Here is some news that may be of grave concern to heart patients. Researchers from the University of Toronto have apparently developed a new cell injection test-bed to assess the obstructions to transplanted cell integration with cardiac tissue. The outcomes supposedly offer insights into the barrier that ought to be measured during heart cell transplantation researches. The team was headed by Professor Peter Zandstra of the Institute of Biomaterials and Biomedical Engineering (IBBME) in partnership with Professor Milica Radisic of chemical engineering and applied chemistry and IBBME.
The experts have developed and examined a technique that supposedly permits quick viewing of dissimilar cell kinds for their capability to functionally incorporate into the heart tissue and apparently offers insights into the barriers that, until now, have prohibited transplanted cells from effectively merging with the patient’s heart tissue. This particular result was accounted by lead author Hannah Song.

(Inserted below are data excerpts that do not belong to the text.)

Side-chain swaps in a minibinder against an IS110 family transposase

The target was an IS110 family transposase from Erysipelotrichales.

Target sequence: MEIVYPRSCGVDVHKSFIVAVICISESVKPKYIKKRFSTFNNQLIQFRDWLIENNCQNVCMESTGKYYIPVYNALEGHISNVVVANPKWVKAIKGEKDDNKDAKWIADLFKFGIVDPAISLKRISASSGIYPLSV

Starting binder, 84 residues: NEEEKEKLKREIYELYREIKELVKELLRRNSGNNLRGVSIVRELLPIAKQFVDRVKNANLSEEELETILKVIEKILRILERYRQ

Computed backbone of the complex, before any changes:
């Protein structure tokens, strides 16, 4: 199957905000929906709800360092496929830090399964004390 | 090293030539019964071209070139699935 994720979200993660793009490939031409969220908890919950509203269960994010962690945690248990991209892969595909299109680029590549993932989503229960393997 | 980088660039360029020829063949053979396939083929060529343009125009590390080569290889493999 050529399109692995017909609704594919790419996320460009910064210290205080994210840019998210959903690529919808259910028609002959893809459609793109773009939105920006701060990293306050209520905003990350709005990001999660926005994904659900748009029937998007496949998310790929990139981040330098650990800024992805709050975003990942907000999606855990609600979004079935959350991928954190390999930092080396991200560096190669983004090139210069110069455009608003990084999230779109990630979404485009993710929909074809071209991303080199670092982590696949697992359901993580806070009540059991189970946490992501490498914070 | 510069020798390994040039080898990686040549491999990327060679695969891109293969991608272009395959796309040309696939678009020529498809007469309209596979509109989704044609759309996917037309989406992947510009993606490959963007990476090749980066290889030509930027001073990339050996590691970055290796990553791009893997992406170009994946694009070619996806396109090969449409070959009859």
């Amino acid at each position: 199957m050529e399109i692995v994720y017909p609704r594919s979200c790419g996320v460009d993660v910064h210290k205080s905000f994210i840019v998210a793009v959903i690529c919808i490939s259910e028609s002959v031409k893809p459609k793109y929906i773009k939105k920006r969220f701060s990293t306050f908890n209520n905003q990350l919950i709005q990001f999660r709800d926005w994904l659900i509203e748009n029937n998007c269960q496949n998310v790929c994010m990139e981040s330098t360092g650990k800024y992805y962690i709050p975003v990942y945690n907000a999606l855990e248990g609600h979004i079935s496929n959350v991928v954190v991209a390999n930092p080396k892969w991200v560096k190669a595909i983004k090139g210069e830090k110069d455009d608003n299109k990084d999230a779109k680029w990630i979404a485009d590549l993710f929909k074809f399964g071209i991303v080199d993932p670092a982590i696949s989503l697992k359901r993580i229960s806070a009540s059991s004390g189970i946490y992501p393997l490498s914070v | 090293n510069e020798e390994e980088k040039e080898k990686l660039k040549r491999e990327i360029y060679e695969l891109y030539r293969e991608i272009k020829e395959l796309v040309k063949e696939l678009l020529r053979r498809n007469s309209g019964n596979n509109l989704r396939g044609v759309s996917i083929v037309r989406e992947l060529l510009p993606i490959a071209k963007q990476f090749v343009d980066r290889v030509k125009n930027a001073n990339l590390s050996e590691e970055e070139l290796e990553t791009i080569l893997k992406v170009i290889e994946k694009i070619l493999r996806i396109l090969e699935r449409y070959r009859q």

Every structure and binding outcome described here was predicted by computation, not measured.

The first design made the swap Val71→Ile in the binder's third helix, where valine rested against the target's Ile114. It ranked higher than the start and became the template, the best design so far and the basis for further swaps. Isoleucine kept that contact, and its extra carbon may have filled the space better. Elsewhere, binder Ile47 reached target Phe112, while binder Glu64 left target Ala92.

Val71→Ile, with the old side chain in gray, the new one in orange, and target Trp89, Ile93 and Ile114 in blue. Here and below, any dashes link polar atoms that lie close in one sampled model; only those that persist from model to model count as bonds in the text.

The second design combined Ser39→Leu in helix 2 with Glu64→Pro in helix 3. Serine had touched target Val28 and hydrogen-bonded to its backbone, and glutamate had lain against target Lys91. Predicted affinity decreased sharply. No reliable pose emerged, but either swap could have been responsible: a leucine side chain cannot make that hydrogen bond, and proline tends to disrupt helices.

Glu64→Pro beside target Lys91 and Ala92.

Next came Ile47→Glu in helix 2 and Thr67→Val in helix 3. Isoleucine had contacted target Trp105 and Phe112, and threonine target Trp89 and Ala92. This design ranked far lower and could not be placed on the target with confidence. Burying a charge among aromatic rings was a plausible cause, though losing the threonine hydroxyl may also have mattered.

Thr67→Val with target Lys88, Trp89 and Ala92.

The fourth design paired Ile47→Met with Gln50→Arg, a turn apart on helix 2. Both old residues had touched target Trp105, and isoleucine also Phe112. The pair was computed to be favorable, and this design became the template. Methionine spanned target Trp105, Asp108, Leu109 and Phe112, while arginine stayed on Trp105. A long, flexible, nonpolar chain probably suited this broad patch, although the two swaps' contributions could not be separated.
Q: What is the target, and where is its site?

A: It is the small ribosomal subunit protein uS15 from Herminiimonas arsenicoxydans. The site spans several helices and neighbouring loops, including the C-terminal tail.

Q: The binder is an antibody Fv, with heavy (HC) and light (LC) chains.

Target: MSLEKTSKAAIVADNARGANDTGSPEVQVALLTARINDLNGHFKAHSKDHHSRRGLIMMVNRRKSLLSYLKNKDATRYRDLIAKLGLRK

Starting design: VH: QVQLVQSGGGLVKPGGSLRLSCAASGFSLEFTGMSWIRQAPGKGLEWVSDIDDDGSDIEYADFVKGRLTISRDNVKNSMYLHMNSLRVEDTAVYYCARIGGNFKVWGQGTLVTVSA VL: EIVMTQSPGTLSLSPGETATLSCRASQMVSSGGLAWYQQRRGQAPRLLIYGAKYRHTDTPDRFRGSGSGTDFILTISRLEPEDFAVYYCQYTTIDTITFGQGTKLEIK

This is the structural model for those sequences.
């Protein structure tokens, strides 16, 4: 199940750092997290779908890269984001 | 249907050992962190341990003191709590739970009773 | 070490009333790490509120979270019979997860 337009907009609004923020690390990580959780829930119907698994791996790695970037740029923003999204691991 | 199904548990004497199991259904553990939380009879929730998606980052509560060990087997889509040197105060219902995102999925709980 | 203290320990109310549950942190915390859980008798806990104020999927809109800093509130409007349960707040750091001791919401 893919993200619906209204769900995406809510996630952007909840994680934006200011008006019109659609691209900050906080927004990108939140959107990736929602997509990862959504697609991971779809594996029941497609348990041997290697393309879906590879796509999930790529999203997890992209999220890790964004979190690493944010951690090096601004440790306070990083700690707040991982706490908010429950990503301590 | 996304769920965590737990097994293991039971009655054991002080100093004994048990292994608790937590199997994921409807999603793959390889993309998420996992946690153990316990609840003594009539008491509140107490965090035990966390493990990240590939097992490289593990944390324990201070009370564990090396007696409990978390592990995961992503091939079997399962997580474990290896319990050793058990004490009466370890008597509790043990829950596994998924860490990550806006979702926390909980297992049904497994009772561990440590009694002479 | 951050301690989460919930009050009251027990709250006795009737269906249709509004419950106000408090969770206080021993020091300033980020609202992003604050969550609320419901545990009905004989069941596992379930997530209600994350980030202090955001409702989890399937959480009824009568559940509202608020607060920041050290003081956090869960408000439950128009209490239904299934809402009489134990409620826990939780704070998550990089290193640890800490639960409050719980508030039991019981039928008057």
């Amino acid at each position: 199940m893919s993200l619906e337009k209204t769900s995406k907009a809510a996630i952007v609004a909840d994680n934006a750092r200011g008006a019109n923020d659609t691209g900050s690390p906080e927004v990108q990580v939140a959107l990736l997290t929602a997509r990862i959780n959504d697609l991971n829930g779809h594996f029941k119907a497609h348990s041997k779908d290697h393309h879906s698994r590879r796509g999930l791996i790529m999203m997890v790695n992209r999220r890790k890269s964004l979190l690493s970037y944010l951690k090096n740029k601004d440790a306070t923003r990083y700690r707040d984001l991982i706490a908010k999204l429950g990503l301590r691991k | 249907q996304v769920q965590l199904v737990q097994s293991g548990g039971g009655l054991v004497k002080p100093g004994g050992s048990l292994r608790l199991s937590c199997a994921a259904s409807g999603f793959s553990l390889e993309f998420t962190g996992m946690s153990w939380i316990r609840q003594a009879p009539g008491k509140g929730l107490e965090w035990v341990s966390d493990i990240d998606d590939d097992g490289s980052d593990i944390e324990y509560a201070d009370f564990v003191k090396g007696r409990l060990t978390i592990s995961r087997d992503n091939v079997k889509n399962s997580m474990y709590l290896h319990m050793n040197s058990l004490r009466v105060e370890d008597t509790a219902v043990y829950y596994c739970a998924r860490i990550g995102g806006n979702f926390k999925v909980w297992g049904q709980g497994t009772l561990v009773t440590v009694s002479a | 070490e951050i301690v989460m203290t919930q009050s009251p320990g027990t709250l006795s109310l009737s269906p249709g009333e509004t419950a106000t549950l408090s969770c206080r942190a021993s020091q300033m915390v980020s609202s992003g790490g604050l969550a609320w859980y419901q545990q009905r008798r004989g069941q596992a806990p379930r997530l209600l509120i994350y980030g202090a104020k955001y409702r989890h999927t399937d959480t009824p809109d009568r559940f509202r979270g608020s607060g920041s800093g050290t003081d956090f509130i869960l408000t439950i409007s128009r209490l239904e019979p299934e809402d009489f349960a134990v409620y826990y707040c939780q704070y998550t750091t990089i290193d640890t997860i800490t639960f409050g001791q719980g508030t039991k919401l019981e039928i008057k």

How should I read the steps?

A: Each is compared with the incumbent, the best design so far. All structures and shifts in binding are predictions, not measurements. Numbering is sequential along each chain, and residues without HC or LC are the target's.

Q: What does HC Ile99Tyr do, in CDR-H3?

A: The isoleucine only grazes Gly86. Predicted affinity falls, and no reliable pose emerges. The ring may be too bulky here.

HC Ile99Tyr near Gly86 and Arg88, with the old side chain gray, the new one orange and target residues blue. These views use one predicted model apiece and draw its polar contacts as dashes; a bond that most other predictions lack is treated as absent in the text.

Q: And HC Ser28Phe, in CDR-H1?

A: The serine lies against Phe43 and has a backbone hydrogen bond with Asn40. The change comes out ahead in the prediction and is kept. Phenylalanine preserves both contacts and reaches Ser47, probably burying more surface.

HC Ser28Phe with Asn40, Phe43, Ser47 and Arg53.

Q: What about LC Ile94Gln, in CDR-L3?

Song, post-doctoral fellow in the Zandstra and Radisic labs, commented, “Muscle cells that make up the heart’s tissue are permanently lost during a heart attack. This cell loss is one of the leading causes of heart failure. Although cell transplantation can result in modest improvements in cardiac function, several challenges remain, including how to increase the survival, integration and functionality of the transplanted cells within the host tissue.”
For the purpose of the research, a number of items were used like a cardiac tissue model, engineered heart tissue, and quantitative molecular and electrophysiological analysis as a test-bed to display transplantation conditions and definite cell populations for their potential to functionally combine with host tissue. The study proposes, apparently for the first time, settings that may let pluripotent stem cell-derived cardiac progenitor cells to be efficiently transported for cardiac cell therapy.
Professor Cristina Amon, dean of the Faculty of Applied Science and Engineering, mentioned, “This is a testament to the extraordinary achievements by our leading researchers who are at the nexus of engineering and medicine in the university’s world-leading Institute of Biomaterials and Biomedical Engineering. Innovative engineering breakthroughs like this will enhance our healthcare treatments and advance Canada’s innovation agenda.”
Professor Catharine Whiteside, dean of the Faculty of Medicine mentioned that the work of Professor Zandstra and his colleagues is a great example of how their dedication and innovation in the lab can and will have a tremendous impact on the lives of patients.
The research was published in Proceedings of the National Academy of Sciences.